# DATASET ENTRIES
----
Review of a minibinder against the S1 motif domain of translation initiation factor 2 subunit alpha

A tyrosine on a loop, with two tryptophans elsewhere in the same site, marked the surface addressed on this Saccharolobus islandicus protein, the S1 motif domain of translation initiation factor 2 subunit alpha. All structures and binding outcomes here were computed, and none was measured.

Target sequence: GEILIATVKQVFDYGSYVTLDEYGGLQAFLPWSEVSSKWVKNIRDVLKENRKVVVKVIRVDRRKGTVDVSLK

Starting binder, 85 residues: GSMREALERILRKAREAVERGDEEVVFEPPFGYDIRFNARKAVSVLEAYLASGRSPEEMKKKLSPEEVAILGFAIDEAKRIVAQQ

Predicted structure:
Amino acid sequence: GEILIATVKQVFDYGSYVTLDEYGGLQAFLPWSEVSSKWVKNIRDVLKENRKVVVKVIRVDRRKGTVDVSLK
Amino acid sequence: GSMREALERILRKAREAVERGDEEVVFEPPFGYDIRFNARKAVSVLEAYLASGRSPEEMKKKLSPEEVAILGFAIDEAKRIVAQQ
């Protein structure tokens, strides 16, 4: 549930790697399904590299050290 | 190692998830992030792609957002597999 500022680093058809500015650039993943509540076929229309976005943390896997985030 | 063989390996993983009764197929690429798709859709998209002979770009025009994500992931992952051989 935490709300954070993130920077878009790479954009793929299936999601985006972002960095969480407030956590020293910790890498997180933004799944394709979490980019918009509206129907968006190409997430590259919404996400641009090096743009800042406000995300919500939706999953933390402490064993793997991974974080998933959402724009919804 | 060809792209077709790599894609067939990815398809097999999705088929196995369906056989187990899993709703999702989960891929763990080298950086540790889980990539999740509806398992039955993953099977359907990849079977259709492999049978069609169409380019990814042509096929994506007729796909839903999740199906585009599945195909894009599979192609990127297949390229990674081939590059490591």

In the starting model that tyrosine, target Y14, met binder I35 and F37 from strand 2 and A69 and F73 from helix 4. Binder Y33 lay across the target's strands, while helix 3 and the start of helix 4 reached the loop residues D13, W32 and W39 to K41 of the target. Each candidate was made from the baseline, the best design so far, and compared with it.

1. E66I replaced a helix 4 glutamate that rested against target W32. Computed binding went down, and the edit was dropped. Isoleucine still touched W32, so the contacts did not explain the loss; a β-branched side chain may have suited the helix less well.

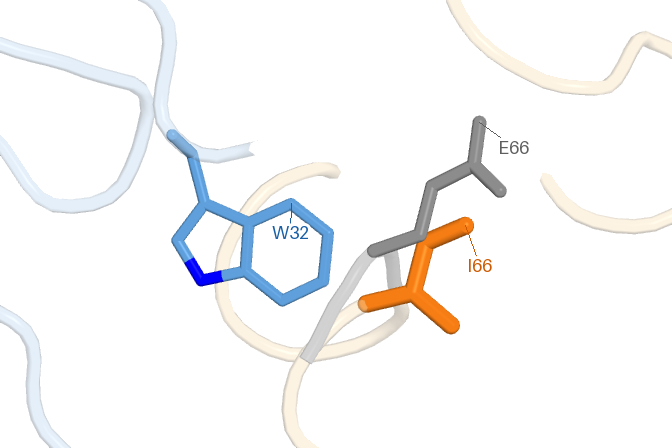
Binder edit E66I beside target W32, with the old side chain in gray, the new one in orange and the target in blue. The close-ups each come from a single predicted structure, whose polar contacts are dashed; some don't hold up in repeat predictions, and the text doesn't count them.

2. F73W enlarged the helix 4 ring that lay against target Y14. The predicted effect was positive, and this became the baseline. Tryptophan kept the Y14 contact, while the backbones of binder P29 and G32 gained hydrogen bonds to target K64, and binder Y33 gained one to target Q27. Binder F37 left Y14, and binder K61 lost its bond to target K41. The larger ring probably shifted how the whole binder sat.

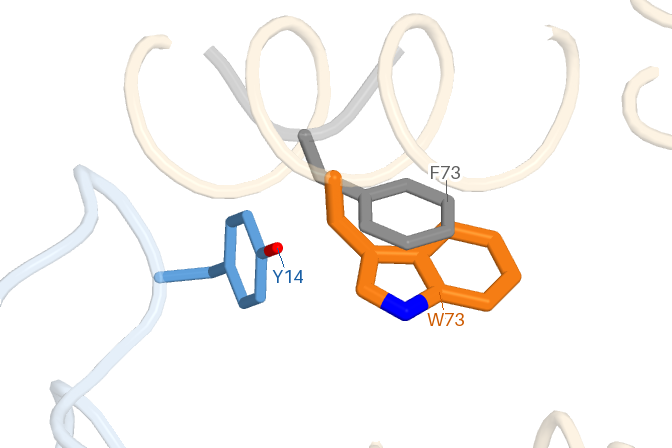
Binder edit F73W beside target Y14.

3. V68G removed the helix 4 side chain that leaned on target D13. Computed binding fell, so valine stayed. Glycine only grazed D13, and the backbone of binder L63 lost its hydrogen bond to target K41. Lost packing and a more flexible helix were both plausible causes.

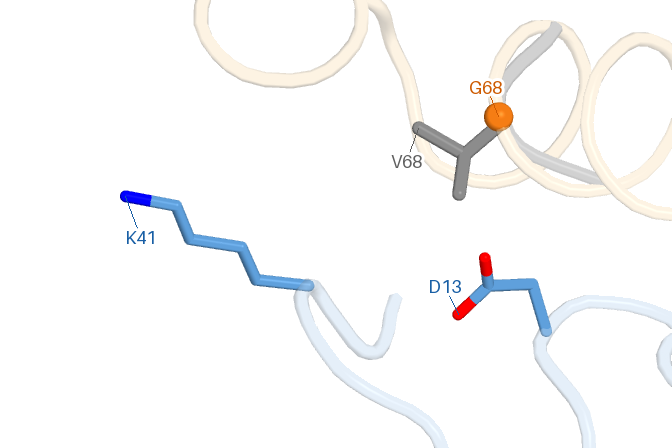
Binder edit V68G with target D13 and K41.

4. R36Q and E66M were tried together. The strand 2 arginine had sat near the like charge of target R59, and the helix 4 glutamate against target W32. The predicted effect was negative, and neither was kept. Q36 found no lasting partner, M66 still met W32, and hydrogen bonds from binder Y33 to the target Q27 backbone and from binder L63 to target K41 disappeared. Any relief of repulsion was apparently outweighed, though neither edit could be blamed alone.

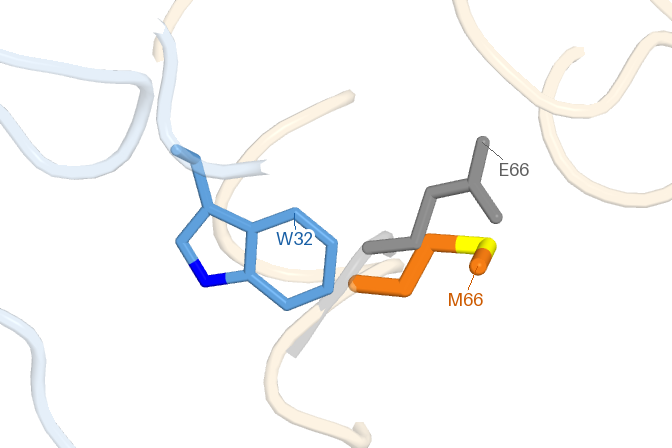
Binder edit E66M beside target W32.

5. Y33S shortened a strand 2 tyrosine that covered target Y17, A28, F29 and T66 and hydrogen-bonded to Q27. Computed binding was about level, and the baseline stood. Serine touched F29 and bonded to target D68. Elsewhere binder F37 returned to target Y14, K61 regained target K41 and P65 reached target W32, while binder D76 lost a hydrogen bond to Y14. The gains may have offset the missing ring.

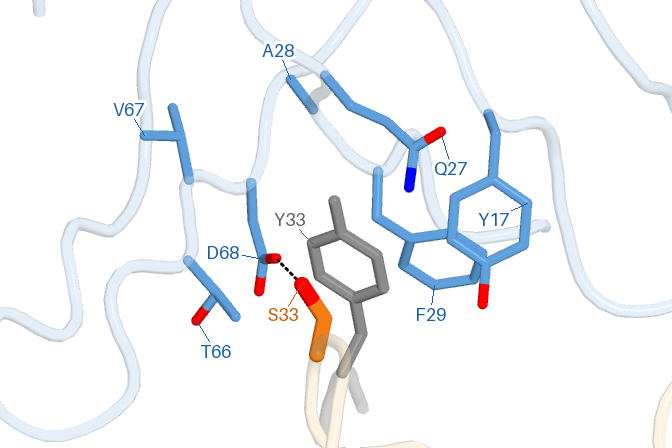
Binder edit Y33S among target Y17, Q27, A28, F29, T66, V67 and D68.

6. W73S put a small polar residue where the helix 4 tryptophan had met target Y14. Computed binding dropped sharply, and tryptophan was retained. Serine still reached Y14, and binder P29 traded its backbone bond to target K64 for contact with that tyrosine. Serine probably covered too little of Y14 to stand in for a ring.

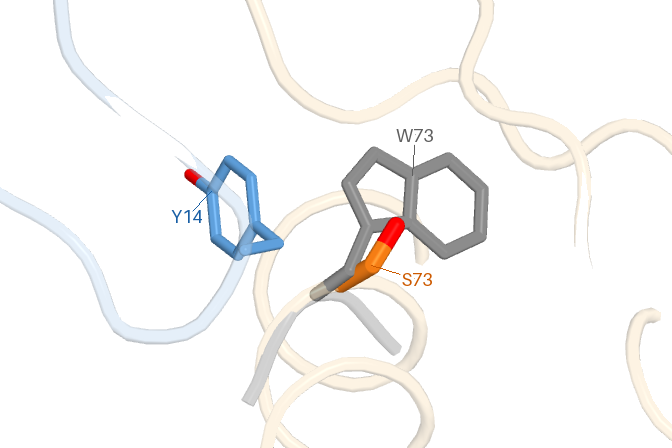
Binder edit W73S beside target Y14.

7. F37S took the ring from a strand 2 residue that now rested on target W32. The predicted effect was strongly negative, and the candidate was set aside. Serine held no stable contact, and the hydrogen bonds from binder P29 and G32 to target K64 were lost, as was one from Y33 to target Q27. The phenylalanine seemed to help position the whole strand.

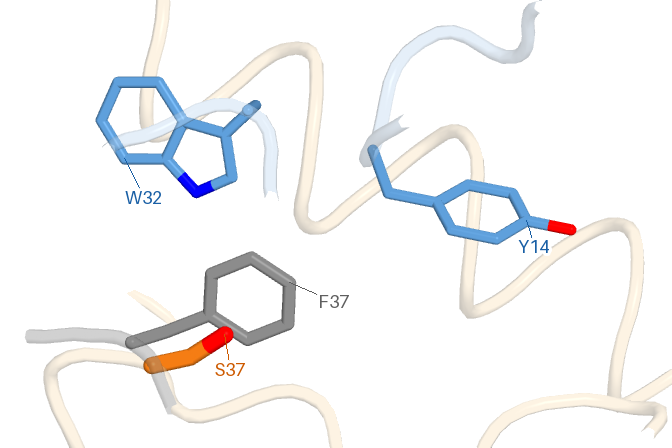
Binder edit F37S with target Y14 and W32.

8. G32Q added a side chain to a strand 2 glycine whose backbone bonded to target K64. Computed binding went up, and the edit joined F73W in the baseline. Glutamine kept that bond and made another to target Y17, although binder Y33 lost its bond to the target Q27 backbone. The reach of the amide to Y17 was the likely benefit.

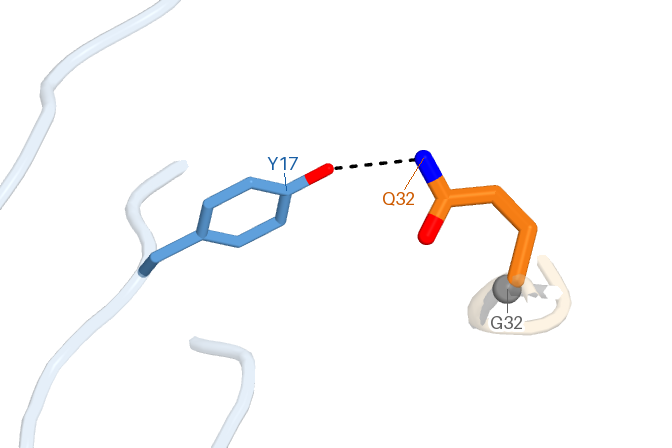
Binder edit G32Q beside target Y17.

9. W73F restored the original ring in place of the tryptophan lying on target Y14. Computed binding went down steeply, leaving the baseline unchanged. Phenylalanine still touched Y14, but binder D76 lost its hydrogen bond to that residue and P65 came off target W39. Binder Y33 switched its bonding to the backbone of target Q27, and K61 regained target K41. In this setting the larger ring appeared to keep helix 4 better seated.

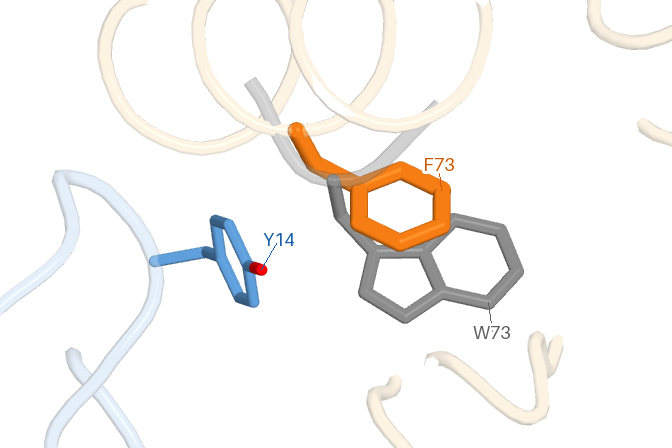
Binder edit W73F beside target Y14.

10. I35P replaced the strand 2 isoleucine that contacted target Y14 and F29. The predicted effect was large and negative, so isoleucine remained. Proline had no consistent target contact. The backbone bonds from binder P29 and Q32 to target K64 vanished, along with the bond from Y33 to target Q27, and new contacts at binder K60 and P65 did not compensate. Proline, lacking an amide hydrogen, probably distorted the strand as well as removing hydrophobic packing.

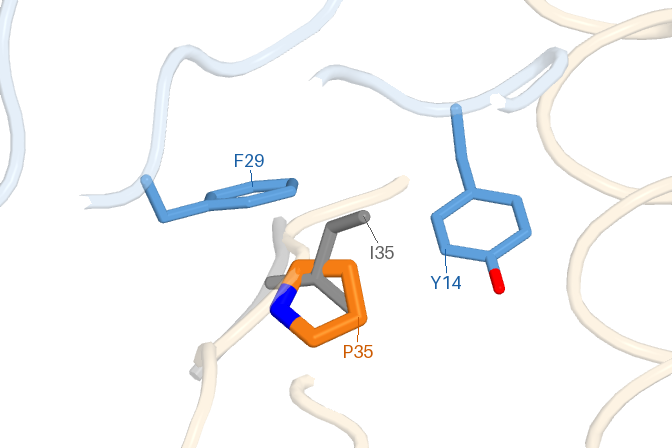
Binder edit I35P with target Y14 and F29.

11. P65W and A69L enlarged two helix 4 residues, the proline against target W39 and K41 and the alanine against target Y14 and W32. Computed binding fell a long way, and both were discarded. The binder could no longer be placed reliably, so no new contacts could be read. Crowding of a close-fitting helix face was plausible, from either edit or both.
----
# PROMPT
Retype the entries above exactly, but only from the line containing "Binder edit F73W beside target Y14." through the line containing "3. V68G removed", both included.

# TASK RESULT
Binder edit F73W beside target Y14.

3. V68G removed the helix 4 side chain that leaned on target D13. Computed binding fell, so valine stayed. Glycine only grazed D13, and the backbone of binder L63 lost its hydrogen bond to target K41. Lost packing and a more flexible helix were both plausible causes.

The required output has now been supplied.